Task brief:
Everything in the records except the pictures must be copied out exactly.

-*-*-

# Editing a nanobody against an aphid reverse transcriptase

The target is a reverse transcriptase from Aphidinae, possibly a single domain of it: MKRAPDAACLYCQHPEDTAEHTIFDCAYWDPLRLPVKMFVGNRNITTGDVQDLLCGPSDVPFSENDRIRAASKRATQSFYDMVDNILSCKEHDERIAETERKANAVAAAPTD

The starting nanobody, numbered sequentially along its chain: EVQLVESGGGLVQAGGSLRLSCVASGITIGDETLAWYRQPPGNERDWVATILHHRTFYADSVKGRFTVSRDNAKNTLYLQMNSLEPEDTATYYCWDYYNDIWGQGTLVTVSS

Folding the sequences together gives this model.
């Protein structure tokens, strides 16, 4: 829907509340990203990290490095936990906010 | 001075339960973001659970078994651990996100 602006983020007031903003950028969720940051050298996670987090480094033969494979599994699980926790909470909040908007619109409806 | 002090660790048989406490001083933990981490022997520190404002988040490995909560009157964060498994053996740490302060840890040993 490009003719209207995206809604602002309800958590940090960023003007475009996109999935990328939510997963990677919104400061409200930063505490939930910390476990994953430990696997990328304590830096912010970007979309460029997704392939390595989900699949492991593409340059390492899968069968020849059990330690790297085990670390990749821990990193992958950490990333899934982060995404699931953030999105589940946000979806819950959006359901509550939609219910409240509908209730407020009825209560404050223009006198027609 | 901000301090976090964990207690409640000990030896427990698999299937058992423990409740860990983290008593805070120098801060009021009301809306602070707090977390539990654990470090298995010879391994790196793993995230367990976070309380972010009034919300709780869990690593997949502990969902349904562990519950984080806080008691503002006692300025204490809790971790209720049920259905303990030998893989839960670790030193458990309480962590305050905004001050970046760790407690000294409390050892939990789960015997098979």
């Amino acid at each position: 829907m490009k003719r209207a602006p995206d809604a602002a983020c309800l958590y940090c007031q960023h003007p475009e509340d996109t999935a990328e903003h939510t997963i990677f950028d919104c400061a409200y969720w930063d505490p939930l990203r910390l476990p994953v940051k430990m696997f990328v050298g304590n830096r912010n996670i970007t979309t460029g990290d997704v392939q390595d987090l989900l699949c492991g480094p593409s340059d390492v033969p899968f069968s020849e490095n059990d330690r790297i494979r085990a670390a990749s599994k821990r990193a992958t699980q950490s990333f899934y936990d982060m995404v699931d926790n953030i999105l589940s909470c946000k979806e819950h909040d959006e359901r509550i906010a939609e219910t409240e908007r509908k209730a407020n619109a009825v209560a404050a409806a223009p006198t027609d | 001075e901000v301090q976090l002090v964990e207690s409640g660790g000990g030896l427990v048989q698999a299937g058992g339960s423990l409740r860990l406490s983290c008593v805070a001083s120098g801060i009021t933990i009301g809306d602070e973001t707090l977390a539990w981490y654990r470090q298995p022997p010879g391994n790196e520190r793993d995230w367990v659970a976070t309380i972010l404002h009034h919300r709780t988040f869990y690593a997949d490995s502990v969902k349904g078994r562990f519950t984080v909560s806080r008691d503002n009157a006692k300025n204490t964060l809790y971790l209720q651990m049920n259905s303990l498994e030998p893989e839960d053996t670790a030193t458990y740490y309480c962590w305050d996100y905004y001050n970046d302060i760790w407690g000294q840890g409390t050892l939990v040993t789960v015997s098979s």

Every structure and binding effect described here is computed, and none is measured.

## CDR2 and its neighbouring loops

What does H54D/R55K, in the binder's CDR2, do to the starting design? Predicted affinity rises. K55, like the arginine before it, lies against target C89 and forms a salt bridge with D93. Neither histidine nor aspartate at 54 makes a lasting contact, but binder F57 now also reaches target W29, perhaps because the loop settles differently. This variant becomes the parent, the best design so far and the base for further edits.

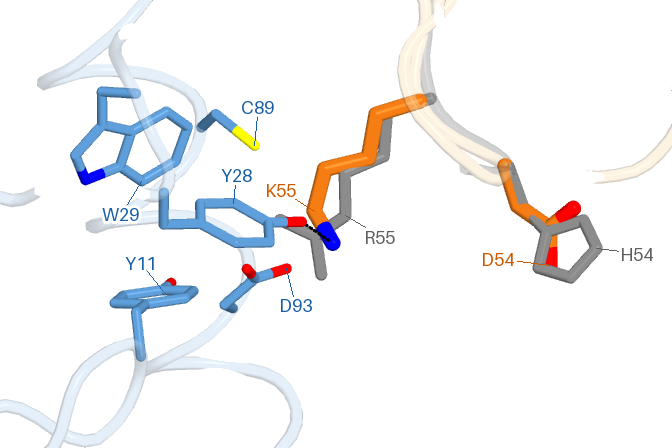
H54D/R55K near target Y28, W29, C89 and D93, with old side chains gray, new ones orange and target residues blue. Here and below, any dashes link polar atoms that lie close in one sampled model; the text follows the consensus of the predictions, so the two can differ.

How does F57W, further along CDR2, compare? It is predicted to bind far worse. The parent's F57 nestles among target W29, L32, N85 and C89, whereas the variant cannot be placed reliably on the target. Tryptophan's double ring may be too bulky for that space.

-*-*-

Solution for this task:
# Editing a nanobody against an aphid reverse transcriptase

The target is a reverse transcriptase from Aphidinae, possibly a single domain of it: MKRAPDAACLYCQHPEDTAEHTIFDCAYWDPLRLPVKMFVGNRNITTGDVQDLLCGPSDVPFSENDRIRAASKRATQSFYDMVDNILSCKEHDERIAETERKANAVAAAPTD

The starting nanobody, numbered sequentially along its chain: EVQLVESGGGLVQAGGSLRLSCVASGITIGDETLAWYRQPPGNERDWVATILHHRTFYADSVKGRFTVSRDNAKNTLYLQMNSLEPEDTATYYCWDYYNDIWGQGTLVTVSS

Folding the sequences together gives this model.
């Protein structure tokens, strides 16, 4: 829907509340990203990290490095936990906010 | 001075339960973001659970078994651990996100 602006983020007031903003950028969720940051050298996670987090480094033969494979599994699980926790909470909040908007619109409806 | 002090660790048989406490001083933990981490022997520190404002988040490995909560009157964060498994053996740490302060840890040993 490009003719209207995206809604602002309800958590940090960023003007475009996109999935990328939510997963990677919104400061409200930063505490939930910390476990994953430990696997990328304590830096912010970007979309460029997704392939390595989900699949492991593409340059390492899968069968020849059990330690790297085990670390990749821990990193992958950490990333899934982060995404699931953030999105589940946000979806819950959006359901509550939609219910409240509908209730407020009825209560404050223009006198027609 | 901000301090976090964990207690409640000990030896427990698999299937058992423990409740860990983290008593805070120098801060009021009301809306602070707090977390539990654990470090298995010879391994790196793993995230367990976070309380972010009034919300709780869990690593997949502990969902349904562990519950984080806080008691503002006692300025204490809790971790209720049920259905303990030998893989839960670790030193458990309480962590305050905004001050970046760790407690000294409390050892939990789960015997098979």
């Amino acid at each position: 829907m490009k003719r209207a602006p995206d809604a602002a983020c309800l958590y940090c007031q960023h003007p475009e509340d996109t999935a990328e903003h939510t997963i990677f950028d919104c400061a409200y969720w930063d505490p939930l990203r910390l476990p994953v940051k430990m696997f990328v050298g304590n830096r912010n996670i970007t979309t460029g990290d997704v392939q390595d987090l989900l699949c492991g480094p593409s340059d390492v033969p899968f069968s020849e490095n059990d330690r790297i494979r085990a670390a990749s599994k821990r990193a992958t699980q950490s990333f899934y936990d982060m995404v699931d926790n953030i999105l589940s909470c946000k979806e819950h909040d959006e359901r509550i906010a939609e219910t409240e908007r509908k209730a407020n619109a009825v209560a404050a409806a223009p006198t027609d | 001075e901000v301090q976090l002090v964990e207690s409640g660790g000990g030896l427990v048989q698999a299937g058992g339960s423990l409740r860990l406490s983290c008593v805070a001083s120098g801060i009021t933990i009301g809306d602070e973001t707090l977390a539990w981490y654990r470090q298995p022997p010879g391994n790196e520190r793993d995230w367990v659970a976070t309380i972010l404002h009034h919300r709780t988040f869990y690593a997949d490995s502990v969902k349904g078994r562990f519950t984080v909560s806080r008691d503002n009157a006692k300025n204490t964060l809790y971790l209720q651990m049920n259905s303990l498994e030998p893989e839960d053996t670790a030193t458990y740490y309480c962590w305050d996100y905004y001050n970046d302060i760790w407690g000294q840890g409390t050892l939990v040993t789960v015997s098979s």

Every structure and binding effect described here is computed, and none is measured.

## CDR2 and its neighbouring loops

What does H54D/R55K, in the binder's CDR2, do to the starting design? Predicted affinity rises. K55, like the arginine before it, lies against target C89 and forms a salt bridge with D93. Neither histidine nor aspartate at 54 makes a lasting contact, but binder F57 now also reaches target W29, perhaps because the loop settles differently. This variant becomes the parent, the best design so far and the base for further edits.

H54D/R55K near target Y28, W29, C89 and D93, with old side chains gray, new ones orange and target residues blue. Here and below, any dashes link polar atoms that lie close in one sampled model; the text follows the consensus of the predictions, so the two can differ.

How does F57W, further along CDR2, compare? It is predicted to bind far worse. The parent's F57 nestles among target W29, L32, N85 and C89, whereas the variant cannot be placed reliably on the target. Tryptophan's double ring may be too bulky for that space.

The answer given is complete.